Top of TASK INPUT

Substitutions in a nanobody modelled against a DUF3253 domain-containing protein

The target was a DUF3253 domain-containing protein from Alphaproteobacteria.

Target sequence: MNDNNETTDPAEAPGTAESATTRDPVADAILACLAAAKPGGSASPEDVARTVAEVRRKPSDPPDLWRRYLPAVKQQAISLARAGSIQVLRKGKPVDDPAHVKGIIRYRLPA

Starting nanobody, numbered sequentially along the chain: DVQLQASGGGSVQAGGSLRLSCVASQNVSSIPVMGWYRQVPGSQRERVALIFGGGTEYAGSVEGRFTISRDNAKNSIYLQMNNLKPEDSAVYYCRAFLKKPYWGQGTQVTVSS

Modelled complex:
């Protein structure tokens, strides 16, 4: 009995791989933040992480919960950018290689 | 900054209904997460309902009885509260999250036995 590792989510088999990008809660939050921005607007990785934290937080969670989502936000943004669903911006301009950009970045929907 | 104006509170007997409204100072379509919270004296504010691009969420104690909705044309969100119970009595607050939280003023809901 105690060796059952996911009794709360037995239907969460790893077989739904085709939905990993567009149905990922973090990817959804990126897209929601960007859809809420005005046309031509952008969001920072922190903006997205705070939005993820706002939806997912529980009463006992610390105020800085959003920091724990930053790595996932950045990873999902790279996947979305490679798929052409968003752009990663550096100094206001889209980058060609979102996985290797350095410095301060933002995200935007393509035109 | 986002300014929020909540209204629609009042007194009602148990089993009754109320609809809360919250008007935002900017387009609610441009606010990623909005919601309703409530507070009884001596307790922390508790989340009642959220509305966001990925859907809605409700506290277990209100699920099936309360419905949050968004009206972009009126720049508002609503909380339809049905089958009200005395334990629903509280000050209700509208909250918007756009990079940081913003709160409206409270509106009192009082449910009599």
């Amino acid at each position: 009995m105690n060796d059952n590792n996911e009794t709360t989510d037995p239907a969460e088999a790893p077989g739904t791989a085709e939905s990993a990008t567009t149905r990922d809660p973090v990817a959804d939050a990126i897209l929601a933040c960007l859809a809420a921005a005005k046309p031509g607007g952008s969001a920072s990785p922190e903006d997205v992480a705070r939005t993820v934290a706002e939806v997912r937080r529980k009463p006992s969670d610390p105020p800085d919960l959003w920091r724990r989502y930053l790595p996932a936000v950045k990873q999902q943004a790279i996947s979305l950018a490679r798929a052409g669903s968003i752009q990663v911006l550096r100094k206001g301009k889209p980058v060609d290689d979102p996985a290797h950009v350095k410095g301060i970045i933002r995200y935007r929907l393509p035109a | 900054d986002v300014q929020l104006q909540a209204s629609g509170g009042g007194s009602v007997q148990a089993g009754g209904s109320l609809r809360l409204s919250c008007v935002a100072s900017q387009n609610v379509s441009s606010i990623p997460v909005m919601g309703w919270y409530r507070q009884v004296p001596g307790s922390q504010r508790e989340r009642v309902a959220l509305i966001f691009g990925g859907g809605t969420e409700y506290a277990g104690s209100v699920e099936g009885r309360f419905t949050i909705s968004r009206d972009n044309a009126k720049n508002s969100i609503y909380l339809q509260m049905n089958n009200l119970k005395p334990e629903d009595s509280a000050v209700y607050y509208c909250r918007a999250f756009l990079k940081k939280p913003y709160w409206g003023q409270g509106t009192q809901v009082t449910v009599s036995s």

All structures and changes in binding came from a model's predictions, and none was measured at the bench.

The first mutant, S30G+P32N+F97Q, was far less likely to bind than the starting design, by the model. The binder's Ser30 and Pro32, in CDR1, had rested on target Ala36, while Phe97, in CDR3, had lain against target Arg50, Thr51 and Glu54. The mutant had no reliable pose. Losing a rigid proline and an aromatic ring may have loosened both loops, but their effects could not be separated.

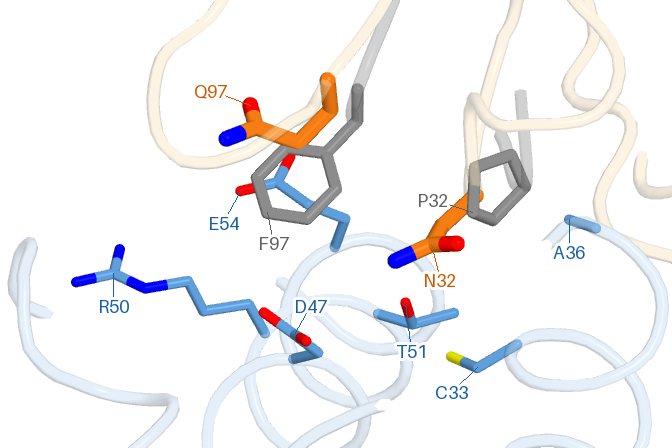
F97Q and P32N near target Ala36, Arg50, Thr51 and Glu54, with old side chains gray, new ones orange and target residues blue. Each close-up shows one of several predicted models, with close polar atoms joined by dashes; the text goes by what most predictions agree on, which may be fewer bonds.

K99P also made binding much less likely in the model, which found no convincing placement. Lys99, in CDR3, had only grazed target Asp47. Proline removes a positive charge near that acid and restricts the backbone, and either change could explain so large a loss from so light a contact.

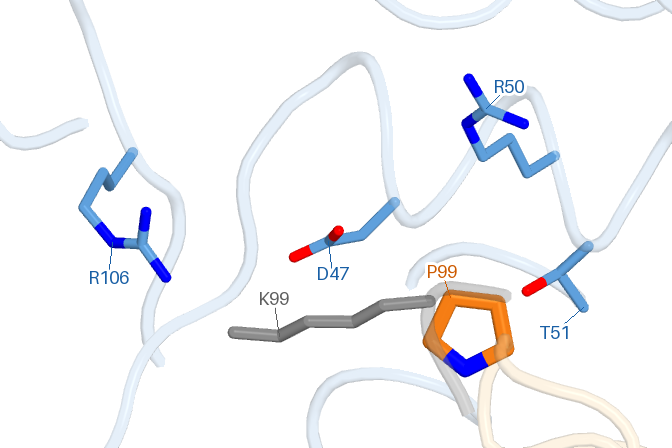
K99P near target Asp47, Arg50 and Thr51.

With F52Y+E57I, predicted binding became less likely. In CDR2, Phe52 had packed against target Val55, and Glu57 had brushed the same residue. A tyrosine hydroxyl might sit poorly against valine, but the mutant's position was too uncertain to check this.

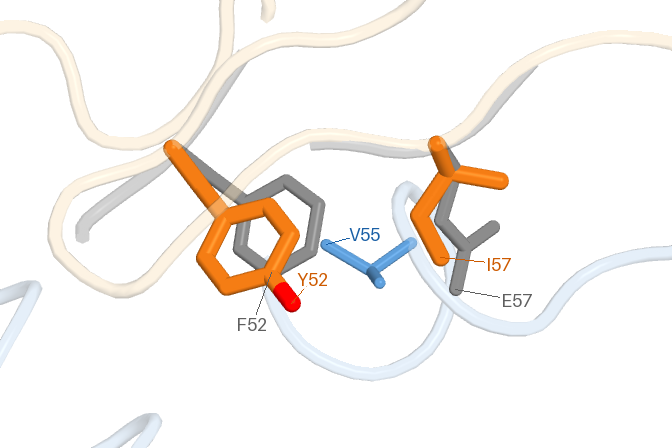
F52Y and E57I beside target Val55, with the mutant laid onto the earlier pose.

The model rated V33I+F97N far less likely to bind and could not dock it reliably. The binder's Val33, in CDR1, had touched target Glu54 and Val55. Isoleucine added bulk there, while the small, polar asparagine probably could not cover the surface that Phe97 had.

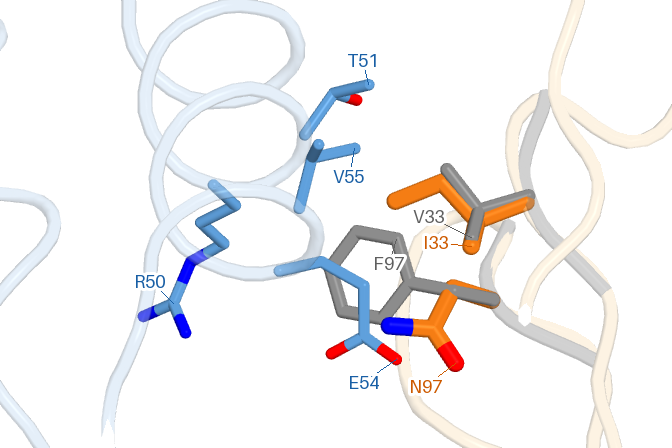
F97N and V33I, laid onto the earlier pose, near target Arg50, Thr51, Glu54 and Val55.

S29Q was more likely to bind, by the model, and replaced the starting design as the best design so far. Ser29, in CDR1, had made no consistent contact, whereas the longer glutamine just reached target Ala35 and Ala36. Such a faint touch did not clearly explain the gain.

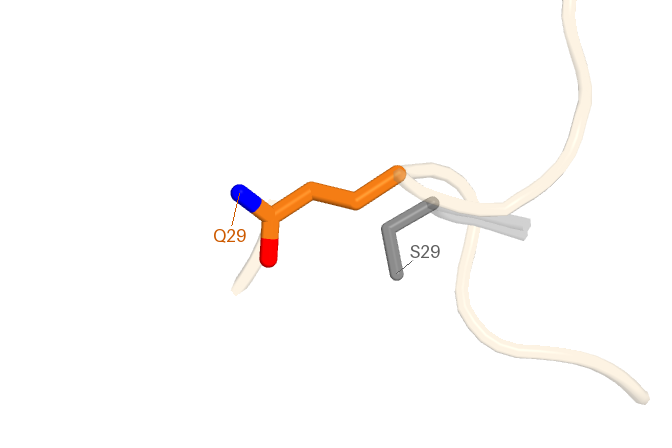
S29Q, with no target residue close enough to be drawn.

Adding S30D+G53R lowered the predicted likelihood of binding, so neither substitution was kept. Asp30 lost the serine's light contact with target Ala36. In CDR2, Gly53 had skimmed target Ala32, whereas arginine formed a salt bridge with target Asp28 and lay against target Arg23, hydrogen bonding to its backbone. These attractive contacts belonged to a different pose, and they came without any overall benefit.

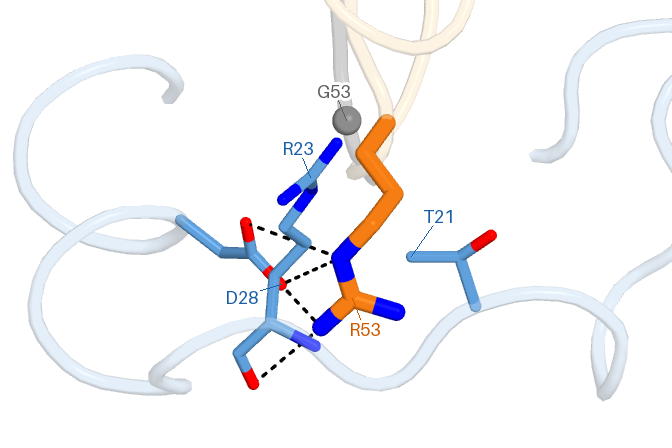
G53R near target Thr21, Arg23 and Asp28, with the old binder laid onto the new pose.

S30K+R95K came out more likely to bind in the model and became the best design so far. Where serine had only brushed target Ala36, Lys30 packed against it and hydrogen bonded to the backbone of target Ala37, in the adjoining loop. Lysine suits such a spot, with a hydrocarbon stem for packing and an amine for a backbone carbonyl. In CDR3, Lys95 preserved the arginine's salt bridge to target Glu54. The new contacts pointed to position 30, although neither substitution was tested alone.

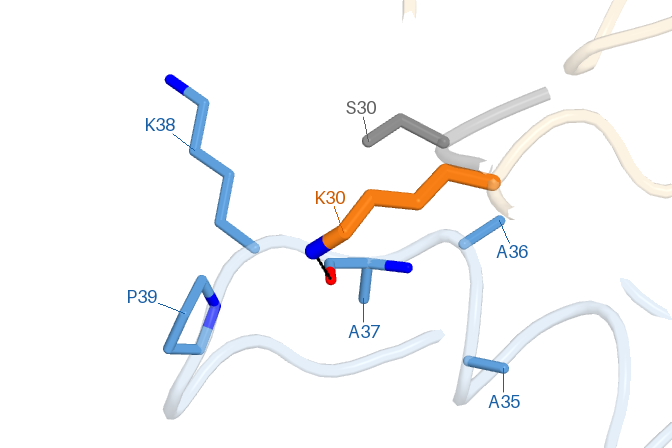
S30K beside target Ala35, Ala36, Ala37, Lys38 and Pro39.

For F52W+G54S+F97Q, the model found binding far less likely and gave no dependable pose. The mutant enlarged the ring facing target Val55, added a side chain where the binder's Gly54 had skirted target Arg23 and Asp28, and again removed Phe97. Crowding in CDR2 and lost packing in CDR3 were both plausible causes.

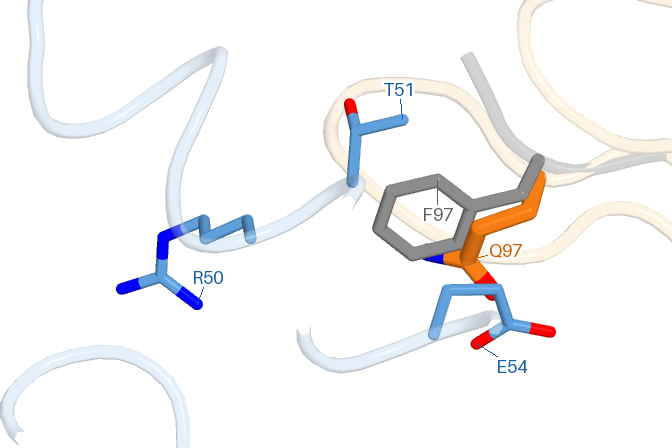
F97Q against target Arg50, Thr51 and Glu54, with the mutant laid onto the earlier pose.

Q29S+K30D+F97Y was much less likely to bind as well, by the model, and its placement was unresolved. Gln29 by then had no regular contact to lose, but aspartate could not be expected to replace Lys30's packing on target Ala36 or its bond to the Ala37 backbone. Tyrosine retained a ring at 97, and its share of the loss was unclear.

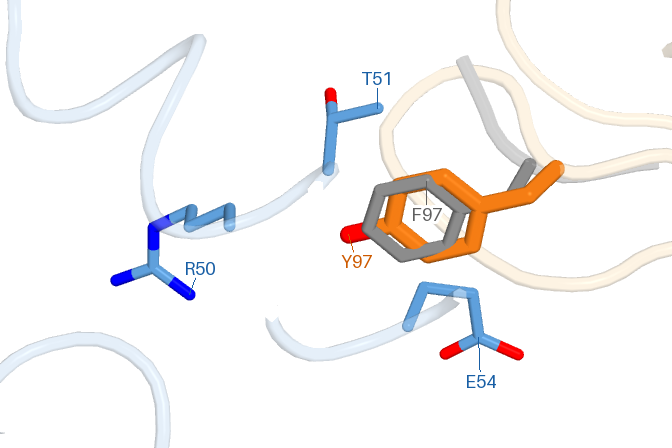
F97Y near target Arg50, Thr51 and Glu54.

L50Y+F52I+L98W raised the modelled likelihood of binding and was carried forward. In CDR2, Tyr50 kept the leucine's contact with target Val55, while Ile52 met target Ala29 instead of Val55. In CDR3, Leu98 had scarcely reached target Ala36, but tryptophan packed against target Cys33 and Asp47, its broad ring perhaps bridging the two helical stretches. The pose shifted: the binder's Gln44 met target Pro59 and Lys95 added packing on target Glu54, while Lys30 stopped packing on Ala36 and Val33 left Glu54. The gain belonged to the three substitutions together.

Bottom of TASK INPUT

- _PROBLEM DETAILS_:
Exclude every picture and copy the remaining data exactly.

- _EXERCISE OUTPUT_:
Substitutions in a nanobody modelled against a DUF3253 domain-containing protein

The target was a DUF3253 domain-containing protein from Alphaproteobacteria.

Target sequence: MNDNNETTDPAEAPGTAESATTRDPVADAILACLAAAKPGGSASPEDVARTVAEVRRKPSDPPDLWRRYLPAVKQQAISLARAGSIQVLRKGKPVDDPAHVKGIIRYRLPA

Starting nanobody, numbered sequentially along the chain: DVQLQASGGGSVQAGGSLRLSCVASQNVSSIPVMGWYRQVPGSQRERVALIFGGGTEYAGSVEGRFTISRDNAKNSIYLQMNNLKPEDSAVYYCRAFLKKPYWGQGTQVTVSS

Modelled complex:
């Protein structure tokens, strides 16, 4: 009995791989933040992480919960950018290689 | 900054209904997460309902009885509260999250036995 590792989510088999990008809660939050921005607007990785934290937080969670989502936000943004669903911006301009950009970045929907 | 104006509170007997409204100072379509919270004296504010691009969420104690909705044309969100119970009595607050939280003023809901 105690060796059952996911009794709360037995239907969460790893077989739904085709939905990993567009149905990922973090990817959804990126897209929601960007859809809420005005046309031509952008969001920072922190903006997205705070939005993820706002939806997912529980009463006992610390105020800085959003920091724990930053790595996932950045990873999902790279996947979305490679798929052409968003752009990663550096100094206001889209980058060609979102996985290797350095410095301060933002995200935007393509035109 | 986002300014929020909540209204629609009042007194009602148990089993009754109320609809809360919250008007935002900017387009609610441009606010990623909005919601309703409530507070009884001596307790922390508790989340009642959220509305966001990925859907809605409700506290277990209100699920099936309360419905949050968004009206972009009126720049508002609503909380339809049905089958009200005395334990629903509280000050209700509208909250918007756009990079940081913003709160409206409270509106009192009082449910009599």
């Amino acid at each position: 009995m105690n060796d059952n590792n996911e009794t709360t989510d037995p239907a969460e088999a790893p077989g739904t791989a085709e939905s990993a990008t567009t149905r990922d809660p973090v990817a959804d939050a990126i897209l929601a933040c960007l859809a809420a921005a005005k046309p031509g607007g952008s969001a920072s990785p922190e903006d997205v992480a705070r939005t993820v934290a706002e939806v997912r937080r529980k009463p006992s969670d610390p105020p800085d919960l959003w920091r724990r989502y930053l790595p996932a936000v950045k990873q999902q943004a790279i996947s979305l950018a490679r798929a052409g669903s968003i752009q990663v911006l550096r100094k206001g301009k889209p980058v060609d290689d979102p996985a290797h950009v350095k410095g301060i970045i933002r995200y935007r929907l393509p035109a | 900054d986002v300014q929020l104006q909540a209204s629609g509170g009042g007194s009602v007997q148990a089993g009754g209904s109320l609809r809360l409204s919250c008007v935002a100072s900017q387009n609610v379509s441009s606010i990623p997460v909005m919601g309703w919270y409530r507070q009884v004296p001596g307790s922390q504010r508790e989340r009642v309902a959220l509305i966001f691009g990925g859907g809605t969420e409700y506290a277990g104690s209100v699920e099936g009885r309360f419905t949050i909705s968004r009206d972009n044309a009126k720049n508002s969100i609503y909380l339809q509260m049905n089958n009200l119970k005395p334990e629903d009595s509280a000050v209700y607050y509208c909250r918007a999250f756009l990079k940081k939280p913003y709160w409206g003023q409270g509106t009192q809901v009082t449910v009599s036995s």

All structures and changes in binding came from a model's predictions, and none was measured at the bench.

The first mutant, S30G+P32N+F97Q, was far less likely to bind than the starting design, by the model. The binder's Ser30 and Pro32, in CDR1, had rested on target Ala36, while Phe97, in CDR3, had lain against target Arg50, Thr51 and Glu54. The mutant had no reliable pose. Losing a rigid proline and an aromatic ring may have loosened both loops, but their effects could not be separated.

F97Q and P32N near target Ala36, Arg50, Thr51 and Glu54, with old side chains gray, new ones orange and target residues blue. Each close-up shows one of several predicted models, with close polar atoms joined by dashes; the text goes by what most predictions agree on, which may be fewer bonds.

K99P also made binding much less likely in the model, which found no convincing placement. Lys99, in CDR3, had only grazed target Asp47. Proline removes a positive charge near that acid and restricts the backbone, and either change could explain so large a loss from so light a contact.

K99P near target Asp47, Arg50 and Thr51.

With F52Y+E57I, predicted binding became less likely. In CDR2, Phe52 had packed against target Val55, and Glu57 had brushed the same residue. A tyrosine hydroxyl might sit poorly against valine, but the mutant's position was too uncertain to check this.

F52Y and E57I beside target Val55, with the mutant laid onto the earlier pose.

The model rated V33I+F97N far less likely to bind and could not dock it reliably. The binder's Val33, in CDR1, had touched target Glu54 and Val55. Isoleucine added bulk there, while the small, polar asparagine probably could not cover the surface that Phe97 had.

F97N and V33I, laid onto the earlier pose, near target Arg50, Thr51, Glu54 and Val55.

S29Q was more likely to bind, by the model, and replaced the starting design as the best design so far. Ser29, in CDR1, had made no consistent contact, whereas the longer glutamine just reached target Ala35 and Ala36. Such a faint touch did not clearly explain the gain.

S29Q, with no target residue close enough to be drawn.

Adding S30D+G53R lowered the predicted likelihood of binding, so neither substitution was kept. Asp30 lost the serine's light contact with target Ala36. In CDR2, Gly53 had skimmed target Ala32, whereas arginine formed a salt bridge with target Asp28 and lay against target Arg23, hydrogen bonding to its backbone. These attractive contacts belonged to a different pose, and they came without any overall benefit.

G53R near target Thr21, Arg23 and Asp28, with the old binder laid onto the new pose.

S30K+R95K came out more likely to bind in the model and became the best design so far. Where serine had only brushed target Ala36, Lys30 packed against it and hydrogen bonded to the backbone of target Ala37, in the adjoining loop. Lysine suits such a spot, with a hydrocarbon stem for packing and an amine for a backbone carbonyl. In CDR3, Lys95 preserved the arginine's salt bridge to target Glu54. The new contacts pointed to position 30, although neither substitution was tested alone.

S30K beside target Ala35, Ala36, Ala37, Lys38 and Pro39.

For F52W+G54S+F97Q, the model found binding far less likely and gave no dependable pose. The mutant enlarged the ring facing target Val55, added a side chain where the binder's Gly54 had skirted target Arg23 and Asp28, and again removed Phe97. Crowding in CDR2 and lost packing in CDR3 were both plausible causes.

F97Q against target Arg50, Thr51 and Glu54, with the mutant laid onto the earlier pose.

Q29S+K30D+F97Y was much less likely to bind as well, by the model, and its placement was unresolved. Gln29 by then had no regular contact to lose, but aspartate could not be expected to replace Lys30's packing on target Ala36 or its bond to the Ala37 backbone. Tyrosine retained a ring at 97, and its share of the loss was unclear.

F97Y near target Arg50, Thr51 and Glu54.

L50Y+F52I+L98W raised the modelled likelihood of binding and was carried forward. In CDR2, Tyr50 kept the leucine's contact with target Val55, while Ile52 met target Ala29 instead of Val55. In CDR3, Leu98 had scarcely reached target Ala36, but tryptophan packed against target Cys33 and Asp47, its broad ring perhaps bridging the two helical stretches. The pose shifted: the binder's Gln44 met target Pro59 and Lys95 added packing on target Glu54, while Lys30 stopped packing on Ala36 and Val33 left Glu54. The gain belonged to the three substitutions together.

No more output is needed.